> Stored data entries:
Content starts
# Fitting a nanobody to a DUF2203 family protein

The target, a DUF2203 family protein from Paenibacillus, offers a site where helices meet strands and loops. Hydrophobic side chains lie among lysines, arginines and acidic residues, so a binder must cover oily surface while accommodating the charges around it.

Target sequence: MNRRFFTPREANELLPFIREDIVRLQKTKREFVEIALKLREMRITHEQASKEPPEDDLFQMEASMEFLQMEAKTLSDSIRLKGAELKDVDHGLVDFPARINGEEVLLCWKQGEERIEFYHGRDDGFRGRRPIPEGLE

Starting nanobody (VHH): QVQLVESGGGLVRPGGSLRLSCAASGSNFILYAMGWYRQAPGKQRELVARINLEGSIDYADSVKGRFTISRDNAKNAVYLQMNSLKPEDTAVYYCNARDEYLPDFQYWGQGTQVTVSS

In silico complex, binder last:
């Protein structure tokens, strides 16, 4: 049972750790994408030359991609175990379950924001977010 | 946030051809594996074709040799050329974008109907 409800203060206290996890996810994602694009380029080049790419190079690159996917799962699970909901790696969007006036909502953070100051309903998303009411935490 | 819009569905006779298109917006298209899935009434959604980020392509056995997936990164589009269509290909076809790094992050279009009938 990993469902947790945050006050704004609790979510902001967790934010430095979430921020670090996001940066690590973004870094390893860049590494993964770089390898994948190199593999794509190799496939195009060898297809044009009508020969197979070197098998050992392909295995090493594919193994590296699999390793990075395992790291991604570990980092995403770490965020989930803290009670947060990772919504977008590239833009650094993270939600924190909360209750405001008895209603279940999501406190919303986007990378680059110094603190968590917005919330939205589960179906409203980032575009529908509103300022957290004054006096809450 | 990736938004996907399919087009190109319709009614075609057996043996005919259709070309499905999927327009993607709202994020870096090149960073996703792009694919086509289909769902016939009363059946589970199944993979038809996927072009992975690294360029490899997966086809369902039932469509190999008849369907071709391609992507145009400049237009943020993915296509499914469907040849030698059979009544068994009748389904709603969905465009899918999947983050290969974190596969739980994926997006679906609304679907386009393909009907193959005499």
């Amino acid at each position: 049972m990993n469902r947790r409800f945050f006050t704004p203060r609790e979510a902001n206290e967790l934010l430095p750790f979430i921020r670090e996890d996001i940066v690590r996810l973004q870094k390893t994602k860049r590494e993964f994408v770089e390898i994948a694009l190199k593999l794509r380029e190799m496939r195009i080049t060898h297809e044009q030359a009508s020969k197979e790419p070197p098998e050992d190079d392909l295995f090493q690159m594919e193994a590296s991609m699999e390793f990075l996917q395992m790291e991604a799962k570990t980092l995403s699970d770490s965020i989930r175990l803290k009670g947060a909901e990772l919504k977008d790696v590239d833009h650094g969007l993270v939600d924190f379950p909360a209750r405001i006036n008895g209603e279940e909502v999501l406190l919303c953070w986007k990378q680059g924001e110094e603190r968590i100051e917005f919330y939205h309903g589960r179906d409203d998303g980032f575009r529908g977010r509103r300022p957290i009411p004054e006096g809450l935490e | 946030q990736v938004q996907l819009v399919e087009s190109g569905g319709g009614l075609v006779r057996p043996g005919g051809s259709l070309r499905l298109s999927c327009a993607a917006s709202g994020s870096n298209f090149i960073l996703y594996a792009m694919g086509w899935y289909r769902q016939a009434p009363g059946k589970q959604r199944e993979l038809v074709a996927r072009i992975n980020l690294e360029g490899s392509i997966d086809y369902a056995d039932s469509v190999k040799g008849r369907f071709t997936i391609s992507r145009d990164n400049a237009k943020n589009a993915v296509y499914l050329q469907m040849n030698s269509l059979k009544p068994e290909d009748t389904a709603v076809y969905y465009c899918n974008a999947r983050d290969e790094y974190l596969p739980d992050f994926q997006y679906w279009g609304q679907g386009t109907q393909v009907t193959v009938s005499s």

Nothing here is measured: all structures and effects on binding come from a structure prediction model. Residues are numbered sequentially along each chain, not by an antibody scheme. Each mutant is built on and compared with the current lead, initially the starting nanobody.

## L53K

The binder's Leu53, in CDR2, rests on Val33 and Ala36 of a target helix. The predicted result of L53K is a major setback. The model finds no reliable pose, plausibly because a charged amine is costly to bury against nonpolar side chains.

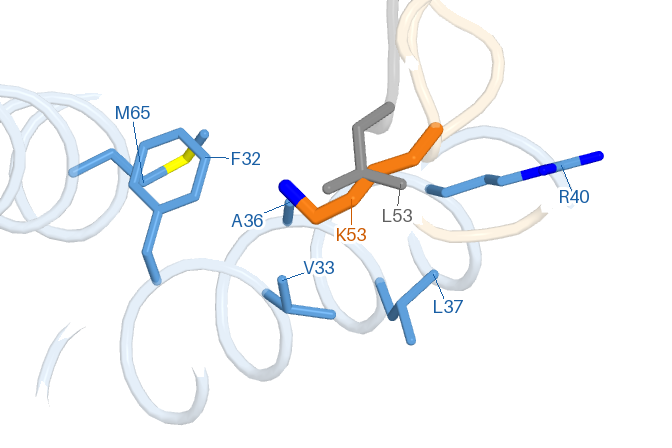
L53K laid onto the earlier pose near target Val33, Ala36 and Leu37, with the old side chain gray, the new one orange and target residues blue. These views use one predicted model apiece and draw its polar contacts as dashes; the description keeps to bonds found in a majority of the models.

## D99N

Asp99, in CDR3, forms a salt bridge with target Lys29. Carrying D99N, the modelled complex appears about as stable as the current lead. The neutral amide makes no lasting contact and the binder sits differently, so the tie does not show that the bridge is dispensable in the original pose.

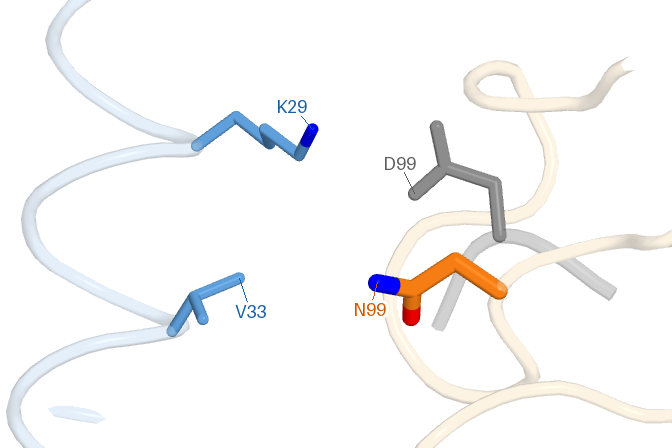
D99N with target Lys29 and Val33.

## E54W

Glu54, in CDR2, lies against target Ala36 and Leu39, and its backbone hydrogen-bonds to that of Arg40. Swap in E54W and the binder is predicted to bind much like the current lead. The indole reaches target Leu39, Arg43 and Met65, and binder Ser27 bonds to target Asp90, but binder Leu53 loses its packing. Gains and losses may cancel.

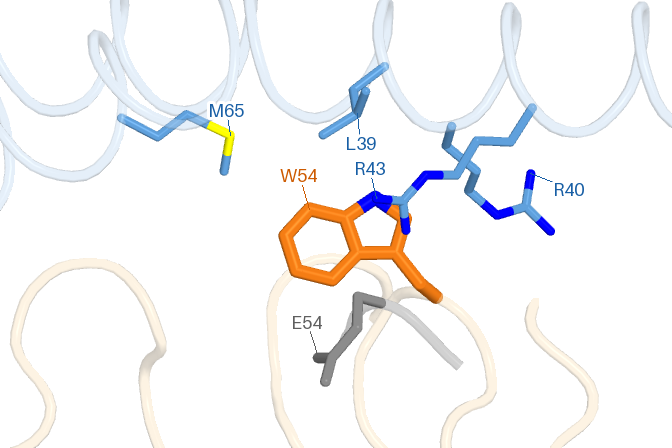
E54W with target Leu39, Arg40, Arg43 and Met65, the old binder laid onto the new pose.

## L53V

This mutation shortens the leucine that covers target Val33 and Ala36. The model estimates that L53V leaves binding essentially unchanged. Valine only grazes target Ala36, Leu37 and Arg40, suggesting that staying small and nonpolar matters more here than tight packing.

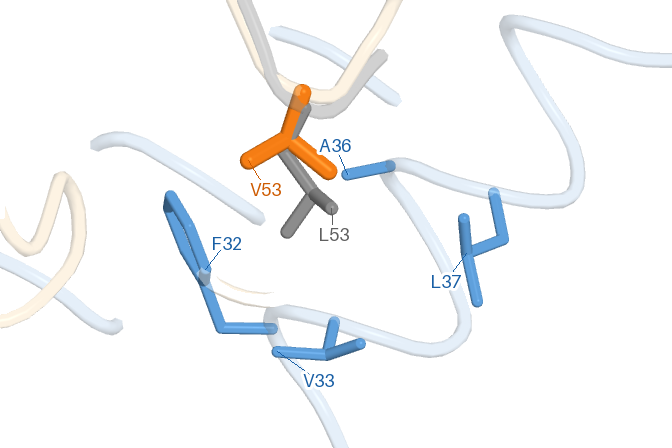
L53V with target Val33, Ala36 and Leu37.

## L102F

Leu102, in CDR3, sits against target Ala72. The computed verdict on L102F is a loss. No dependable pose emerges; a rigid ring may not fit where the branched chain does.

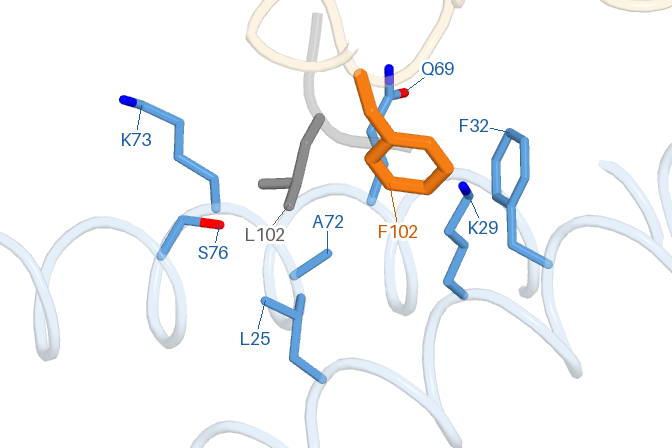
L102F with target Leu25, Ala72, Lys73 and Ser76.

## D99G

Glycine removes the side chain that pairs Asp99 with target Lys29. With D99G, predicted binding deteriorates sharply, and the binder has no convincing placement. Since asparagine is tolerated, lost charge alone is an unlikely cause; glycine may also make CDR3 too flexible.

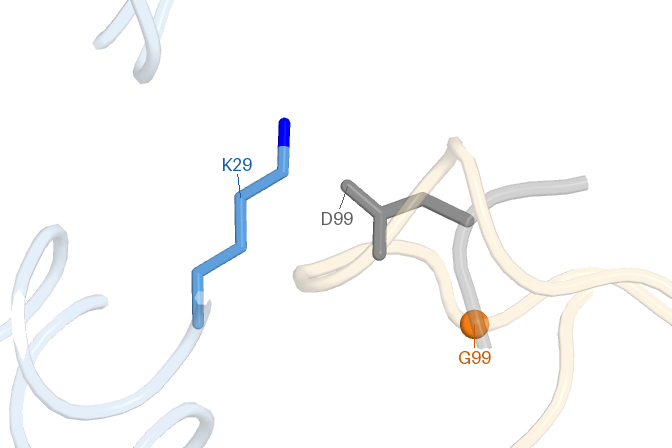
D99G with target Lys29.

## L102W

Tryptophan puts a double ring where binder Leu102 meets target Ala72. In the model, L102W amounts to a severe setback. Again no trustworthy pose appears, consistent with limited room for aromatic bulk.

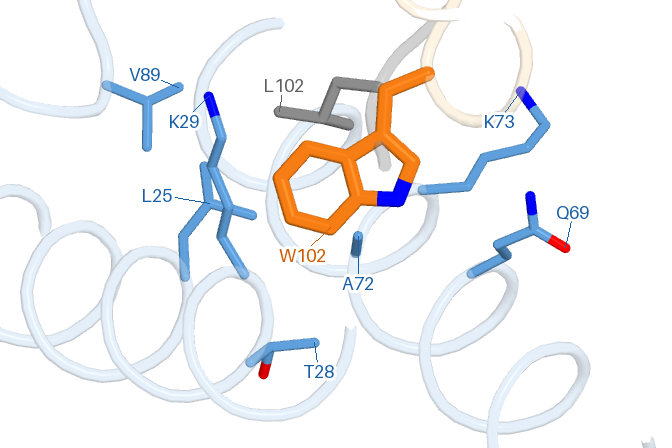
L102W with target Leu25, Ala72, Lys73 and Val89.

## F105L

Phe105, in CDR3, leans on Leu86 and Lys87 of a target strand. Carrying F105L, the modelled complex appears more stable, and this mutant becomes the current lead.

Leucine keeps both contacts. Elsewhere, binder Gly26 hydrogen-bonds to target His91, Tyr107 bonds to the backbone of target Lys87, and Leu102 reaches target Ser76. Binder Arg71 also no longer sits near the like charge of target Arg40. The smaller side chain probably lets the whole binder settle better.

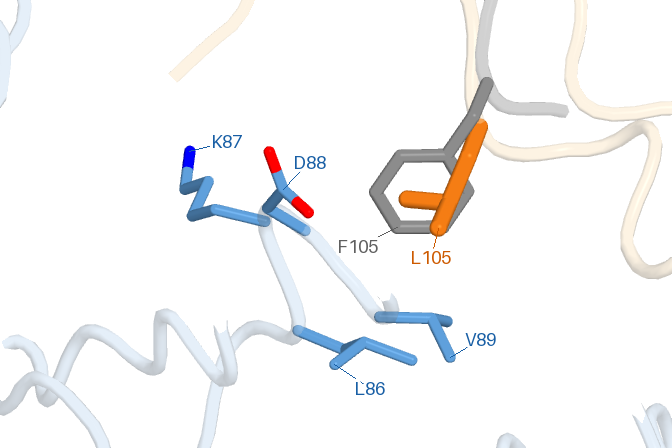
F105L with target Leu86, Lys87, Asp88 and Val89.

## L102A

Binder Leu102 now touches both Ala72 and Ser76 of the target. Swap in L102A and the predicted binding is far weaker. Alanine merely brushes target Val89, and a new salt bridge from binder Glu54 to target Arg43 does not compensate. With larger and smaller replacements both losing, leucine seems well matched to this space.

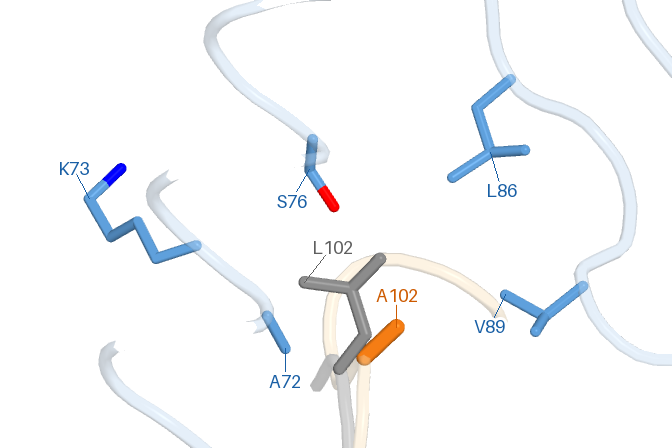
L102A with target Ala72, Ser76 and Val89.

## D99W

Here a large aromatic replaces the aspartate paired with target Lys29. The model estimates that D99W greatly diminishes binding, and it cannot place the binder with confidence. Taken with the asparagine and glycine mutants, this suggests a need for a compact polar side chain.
Content ends
> What you have to do:
Among the lines above, return each one holding the string "pose".

> Task response:
The binder's Leu53, in CDR2, rests on Val33 and Ala36 of a target helix. The predicted result of L53K is a major setback. The model finds no reliable pose, plausibly because a charged amine is costly to bury against nonpolar side chains.
L53K laid onto the earlier pose near target Val33, Ala36 and Leu37, with the old side chain gray, the new one orange and target residues blue. These views use one predicted model apiece and draw its polar contacts as dashes; the description keeps to bonds found in a majority of the models.
Asp99, in CDR3, forms a salt bridge with target Lys29. Carrying D99N, the modelled complex appears about as stable as the current lead. The neutral amide makes no lasting contact and the binder sits differently, so the tie does not show that the bridge is dispensable in the original pose.
E54W with target Leu39, Arg40, Arg43 and Met65, the old binder laid onto the new pose.
Leu102, in CDR3, sits against target Ala72. The computed verdict on L102F is a loss. No dependable pose emerges; a rigid ring may not fit where the branched chain does.
Tryptophan puts a double ring where binder Leu102 meets target Ala72. In the model, L102W amounts to a severe setback. Again no trustworthy pose appears, consistent with limited room for aromatic bulk.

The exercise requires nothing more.